National consumer protection measures may also apply more generally by virtue of the Rome Convention (which has been incorporated into English law via the Contracts (Applicable Law) Act 1990). Article 5(2) of the Convention provides:

a choice of law made by the parties shall not have the result of depriving the consumer of the protection afforded to him by the mandatory rules of the law of the country in which he has his habitual residence:

- if in that country the conclusion of the contract was preceded by a specific invitation addressed to him or by advertising, and he had taken in that country all the steps necessary on his part for the conclusion of the contract, or

- if the other party or his agent received the consumer’s order in that country, or

- if the contract is for the sale of goods and the consumer travelled from that country to another country and there gave his order, provided that the consumer’s journey was arranged by the seller for the purpose of inducing the consumer to buy.

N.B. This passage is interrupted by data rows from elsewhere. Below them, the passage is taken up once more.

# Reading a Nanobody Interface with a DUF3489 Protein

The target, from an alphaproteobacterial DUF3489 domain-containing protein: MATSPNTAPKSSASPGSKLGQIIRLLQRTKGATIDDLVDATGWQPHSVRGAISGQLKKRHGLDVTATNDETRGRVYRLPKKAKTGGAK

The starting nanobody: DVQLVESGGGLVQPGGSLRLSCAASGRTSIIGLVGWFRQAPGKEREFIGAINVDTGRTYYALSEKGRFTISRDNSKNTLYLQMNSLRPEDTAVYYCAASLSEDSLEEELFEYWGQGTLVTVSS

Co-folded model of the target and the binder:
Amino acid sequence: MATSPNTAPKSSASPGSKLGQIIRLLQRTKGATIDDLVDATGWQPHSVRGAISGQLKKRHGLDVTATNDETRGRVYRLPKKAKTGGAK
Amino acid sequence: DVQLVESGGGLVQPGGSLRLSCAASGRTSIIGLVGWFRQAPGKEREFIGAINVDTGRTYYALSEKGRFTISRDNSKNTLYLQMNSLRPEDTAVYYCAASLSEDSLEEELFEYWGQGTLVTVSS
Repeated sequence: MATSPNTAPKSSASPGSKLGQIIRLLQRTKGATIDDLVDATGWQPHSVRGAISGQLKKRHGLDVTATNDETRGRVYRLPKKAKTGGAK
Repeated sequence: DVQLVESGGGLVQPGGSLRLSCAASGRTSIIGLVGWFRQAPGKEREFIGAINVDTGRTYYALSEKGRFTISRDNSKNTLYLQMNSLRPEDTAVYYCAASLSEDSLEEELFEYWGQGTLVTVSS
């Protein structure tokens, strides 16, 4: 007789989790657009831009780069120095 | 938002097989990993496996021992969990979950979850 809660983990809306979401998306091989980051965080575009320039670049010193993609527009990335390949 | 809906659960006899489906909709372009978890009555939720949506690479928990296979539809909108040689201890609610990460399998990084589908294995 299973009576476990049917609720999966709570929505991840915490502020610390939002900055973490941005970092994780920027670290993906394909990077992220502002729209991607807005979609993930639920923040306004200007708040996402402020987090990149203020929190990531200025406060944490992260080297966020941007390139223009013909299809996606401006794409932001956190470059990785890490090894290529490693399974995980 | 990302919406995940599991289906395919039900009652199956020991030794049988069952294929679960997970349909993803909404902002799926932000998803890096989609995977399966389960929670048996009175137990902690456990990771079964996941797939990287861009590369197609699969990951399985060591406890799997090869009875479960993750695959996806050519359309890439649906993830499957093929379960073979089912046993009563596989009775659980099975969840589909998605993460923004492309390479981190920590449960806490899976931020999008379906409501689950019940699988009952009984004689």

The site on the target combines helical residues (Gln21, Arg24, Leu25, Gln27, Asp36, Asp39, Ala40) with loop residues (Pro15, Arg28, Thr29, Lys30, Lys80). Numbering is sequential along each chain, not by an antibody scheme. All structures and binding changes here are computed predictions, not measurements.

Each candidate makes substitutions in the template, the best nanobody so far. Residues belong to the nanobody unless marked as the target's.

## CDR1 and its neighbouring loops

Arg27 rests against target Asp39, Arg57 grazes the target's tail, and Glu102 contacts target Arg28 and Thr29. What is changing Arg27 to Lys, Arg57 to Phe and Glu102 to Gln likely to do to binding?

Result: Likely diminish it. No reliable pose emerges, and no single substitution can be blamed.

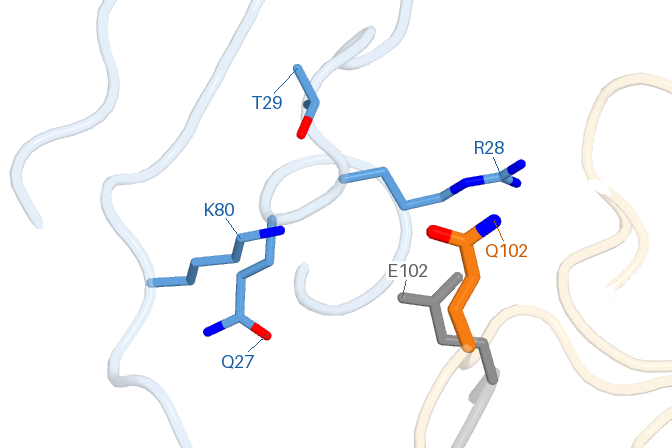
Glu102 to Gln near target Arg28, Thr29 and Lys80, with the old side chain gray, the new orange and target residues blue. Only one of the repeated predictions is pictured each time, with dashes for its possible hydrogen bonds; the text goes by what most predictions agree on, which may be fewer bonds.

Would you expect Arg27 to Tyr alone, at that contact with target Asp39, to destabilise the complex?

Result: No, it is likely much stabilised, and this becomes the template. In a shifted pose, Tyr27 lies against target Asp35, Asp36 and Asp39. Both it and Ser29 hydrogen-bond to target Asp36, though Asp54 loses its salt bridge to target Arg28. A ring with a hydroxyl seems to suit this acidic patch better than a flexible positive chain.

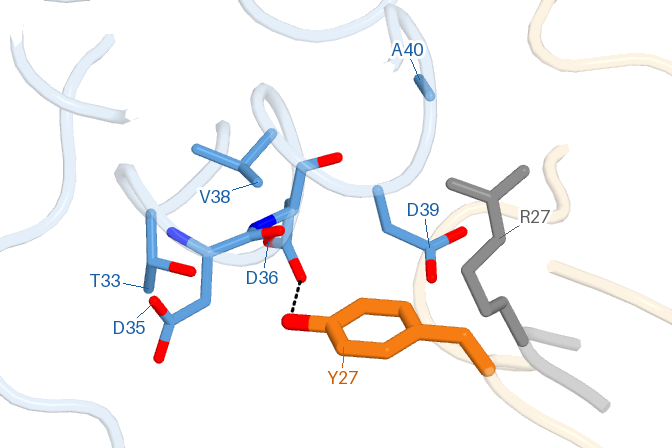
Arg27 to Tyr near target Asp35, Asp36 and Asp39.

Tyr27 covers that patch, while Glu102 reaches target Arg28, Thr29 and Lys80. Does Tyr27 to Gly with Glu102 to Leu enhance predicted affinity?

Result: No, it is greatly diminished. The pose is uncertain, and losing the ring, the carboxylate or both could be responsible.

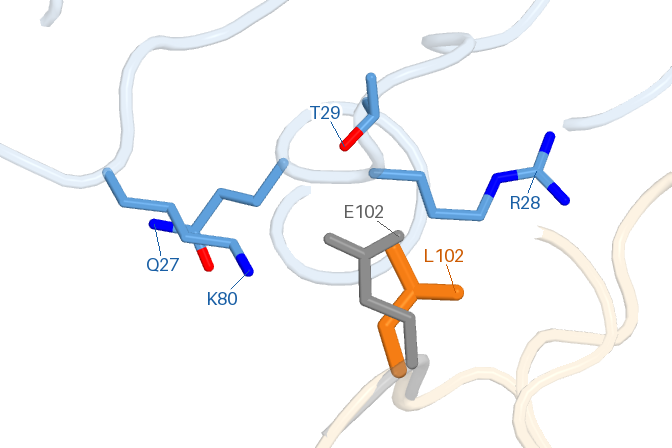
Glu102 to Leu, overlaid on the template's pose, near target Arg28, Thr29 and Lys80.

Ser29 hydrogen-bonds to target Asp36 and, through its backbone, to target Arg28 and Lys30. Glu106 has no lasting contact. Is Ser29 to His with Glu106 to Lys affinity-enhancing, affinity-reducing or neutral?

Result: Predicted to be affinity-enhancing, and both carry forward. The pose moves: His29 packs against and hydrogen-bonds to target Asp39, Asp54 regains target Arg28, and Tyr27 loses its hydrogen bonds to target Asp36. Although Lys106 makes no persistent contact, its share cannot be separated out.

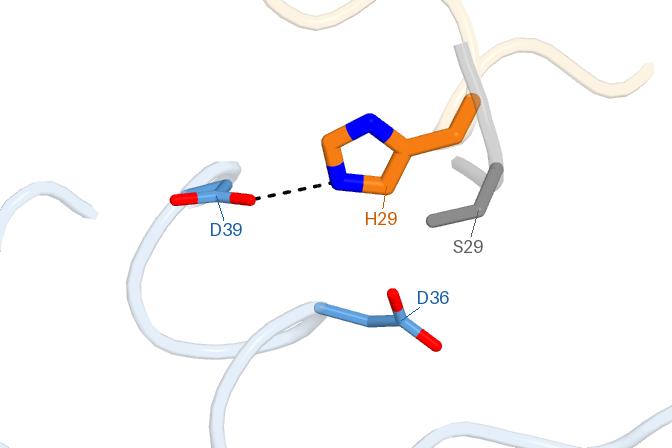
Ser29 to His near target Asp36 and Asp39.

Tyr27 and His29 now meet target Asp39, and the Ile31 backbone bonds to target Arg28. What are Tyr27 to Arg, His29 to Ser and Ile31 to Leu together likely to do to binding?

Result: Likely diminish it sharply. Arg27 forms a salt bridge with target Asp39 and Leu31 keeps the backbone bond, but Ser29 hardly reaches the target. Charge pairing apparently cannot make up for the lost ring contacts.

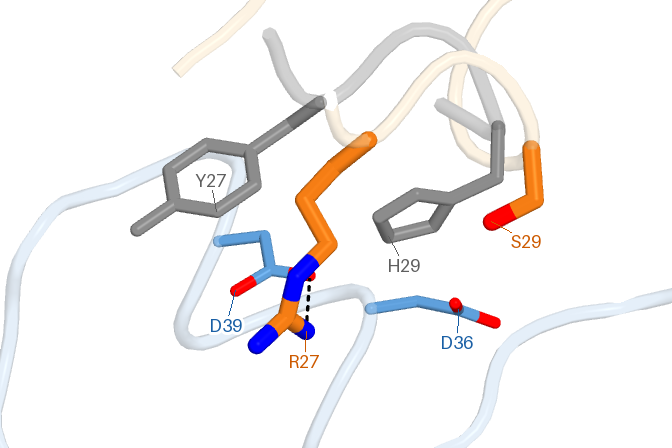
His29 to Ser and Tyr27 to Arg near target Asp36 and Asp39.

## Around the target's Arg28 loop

Where there is no express choice of law in a contract, the courts may still determine that there has been an implied choice of law if the circumstances warrant such a finding. For example, where a contract contains a choice of jurisdiction clause but no choice of law clause, then the law of the chosen jurisdiction may be deemed to apply. References to other national laws in a contract may also have an effect.

Where the courts are unable to identify and express or implied choice of law, the usual rule is that the governing law will be that law that is most closely connected to the contract. Article 4(2) of the Rome Convention provides:

… it shall be presumed that the contract is most closely connected with the country where the party who is to effect the performance which is characteristic of the contract has, at the time of conclusion of the contract, his habitual residence, or, in the case of a body corporate or unincorporate, its central administration. However, if the contract is entered into in the course of that party’s trade or profession, that country shall be the country in which the principal place of business is situated or, where under the terms of the contract the performance is to be effected through a place of business other than the principal place of business, the country in which that other place of business is situated.

Note, however, that there are a number of exceptions to this general rule.